In one of the wealthiest nations many Americans are baffled by the rising homelessness population; Conroy-Scott is not. Systems are most effective when they’re driven by people closest to the issues at hand, she said.

“We live in a nation where policies are shaped by people who have never experienced homelessness a single night in their life,” said Condroy Scott. “Until we have people with lived expertise at decision-making tables our unhoused neighbors will continue to experience harm.”

In recent years Cornerstone Plymouth Bethesda Church has become a safe haven for Utica’s unhoused population.

Pastor Michael Ballman allows the unhoused to stay and sleep outside on the church’s property. Many of the homeless people that attend church are not eligible for public assistance due to substance abuse, extreme cases of trauma, mental illnesses or developmental disabilities, he said.

“I’ve been nice, angry, confrontational, and understanding but none of that seems to help,” said Ballman. “We need to stand as a united front – we can’t go at this alone.”

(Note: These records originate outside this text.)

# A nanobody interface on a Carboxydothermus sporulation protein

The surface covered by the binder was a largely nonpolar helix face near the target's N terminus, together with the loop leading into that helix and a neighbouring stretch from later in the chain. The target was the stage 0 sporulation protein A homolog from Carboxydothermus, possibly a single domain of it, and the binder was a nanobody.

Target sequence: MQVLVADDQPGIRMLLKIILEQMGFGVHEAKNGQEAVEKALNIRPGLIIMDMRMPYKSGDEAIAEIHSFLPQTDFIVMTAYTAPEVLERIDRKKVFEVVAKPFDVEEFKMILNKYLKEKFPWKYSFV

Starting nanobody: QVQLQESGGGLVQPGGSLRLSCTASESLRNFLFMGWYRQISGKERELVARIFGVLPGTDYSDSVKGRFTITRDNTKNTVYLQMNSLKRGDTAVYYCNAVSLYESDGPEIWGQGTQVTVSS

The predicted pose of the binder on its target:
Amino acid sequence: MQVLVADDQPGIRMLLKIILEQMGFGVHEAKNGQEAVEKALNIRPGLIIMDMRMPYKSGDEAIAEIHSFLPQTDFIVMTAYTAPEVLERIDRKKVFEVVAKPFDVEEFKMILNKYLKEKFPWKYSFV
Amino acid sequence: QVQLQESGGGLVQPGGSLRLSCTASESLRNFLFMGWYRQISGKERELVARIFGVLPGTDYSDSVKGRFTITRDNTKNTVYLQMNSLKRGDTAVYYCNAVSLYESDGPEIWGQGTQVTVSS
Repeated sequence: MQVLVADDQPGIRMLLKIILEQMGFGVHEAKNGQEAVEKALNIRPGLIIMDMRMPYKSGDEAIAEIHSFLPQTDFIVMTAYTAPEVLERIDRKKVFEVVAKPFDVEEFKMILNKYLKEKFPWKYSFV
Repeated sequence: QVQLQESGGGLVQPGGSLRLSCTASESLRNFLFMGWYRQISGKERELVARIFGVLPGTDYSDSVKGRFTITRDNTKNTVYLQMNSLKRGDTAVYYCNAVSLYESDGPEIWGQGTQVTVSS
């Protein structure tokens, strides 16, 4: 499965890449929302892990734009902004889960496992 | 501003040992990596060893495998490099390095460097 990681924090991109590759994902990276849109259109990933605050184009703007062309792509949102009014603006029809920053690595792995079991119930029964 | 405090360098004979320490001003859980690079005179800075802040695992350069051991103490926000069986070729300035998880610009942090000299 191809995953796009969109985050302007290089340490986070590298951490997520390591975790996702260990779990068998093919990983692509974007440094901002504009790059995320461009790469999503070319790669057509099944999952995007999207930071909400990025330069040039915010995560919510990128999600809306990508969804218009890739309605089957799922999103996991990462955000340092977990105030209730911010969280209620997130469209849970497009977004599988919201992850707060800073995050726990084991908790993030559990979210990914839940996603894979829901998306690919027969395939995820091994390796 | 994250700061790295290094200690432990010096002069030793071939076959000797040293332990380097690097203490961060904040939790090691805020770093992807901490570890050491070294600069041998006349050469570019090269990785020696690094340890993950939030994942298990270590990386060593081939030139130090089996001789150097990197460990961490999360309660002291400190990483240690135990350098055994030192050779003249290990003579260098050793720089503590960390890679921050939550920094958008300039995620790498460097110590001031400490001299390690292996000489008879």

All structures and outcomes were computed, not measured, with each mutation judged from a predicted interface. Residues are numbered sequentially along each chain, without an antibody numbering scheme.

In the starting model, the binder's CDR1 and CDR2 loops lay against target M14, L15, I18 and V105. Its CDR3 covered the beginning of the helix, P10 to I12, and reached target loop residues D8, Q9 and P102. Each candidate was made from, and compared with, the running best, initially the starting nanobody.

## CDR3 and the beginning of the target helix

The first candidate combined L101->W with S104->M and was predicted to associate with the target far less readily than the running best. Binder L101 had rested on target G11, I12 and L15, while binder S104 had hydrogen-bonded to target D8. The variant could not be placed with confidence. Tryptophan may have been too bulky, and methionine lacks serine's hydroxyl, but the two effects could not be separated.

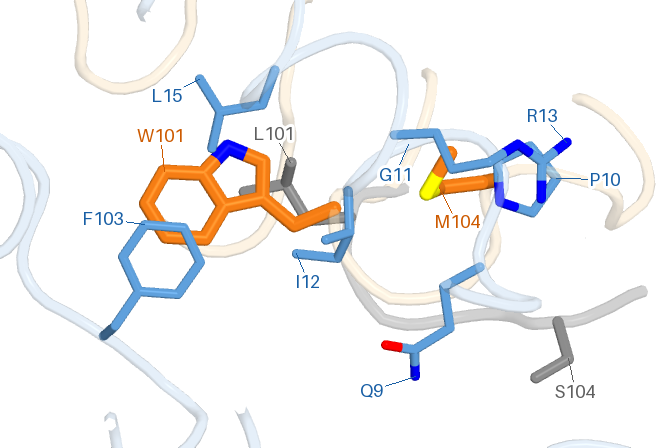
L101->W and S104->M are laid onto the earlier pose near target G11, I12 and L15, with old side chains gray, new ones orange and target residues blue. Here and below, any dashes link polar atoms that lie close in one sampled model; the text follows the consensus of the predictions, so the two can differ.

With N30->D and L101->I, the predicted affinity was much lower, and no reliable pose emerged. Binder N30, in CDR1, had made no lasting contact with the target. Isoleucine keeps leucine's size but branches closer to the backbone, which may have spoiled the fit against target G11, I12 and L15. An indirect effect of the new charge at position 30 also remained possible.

The city of Utica has taken measures to provide funding for drop-in centers at the Utica Rescue Mission at 1013 West St. and The Salvation Army at 14 Clinton Place. Ballman believes these efforts aren’t enough.

“Dispersing the homeless is not a solution,” Ballman said. “We’re dealing with human beings. We can’t just push what we don’t want to see to the margins.”

Instead, Ballman suggests that the city implement a Housing First strategy – an approach that prioritizes permanent housing before attending to employment or substance abuse issues. In order to raise funds he established the Housed Not Hidden campaign.

With a $100 donation, the campaign challenges donors to spend 24 hours on the streets of Utica with Ballman to experience what it would be like to be homeless for a day.

Teaming up

“Housing is a human right, as declared in article 25 of the 1948 Universal Declaration of Human Rights,” said Condroy-Scott. “When our neighbors die from avoidable and tragic deaths we must demand justice.”

Interfaith leaders joined hands to rally around the cause.

Rabbi Peter Schaktman of Temple Emanu-El praised the event.

“It is our civil duty to ensure all our neighbors are housed, clothed and fed. Let us never stop fighting for the essential dignity that every living soul deserves.”

Reverend Karen Brammer from the Unitarian Universalist Church of Utica was also a proponent of the gathering.

“We are situated together in this city so we may connect and increase the wellbeing of all. This year let's celebrate a compassionate Christmas.”

Conroy-Scott pointed out that events like these help educate the community. “Homelessness is not about personal failure,” she said, “it’s about recognizing how our system has failed its people.”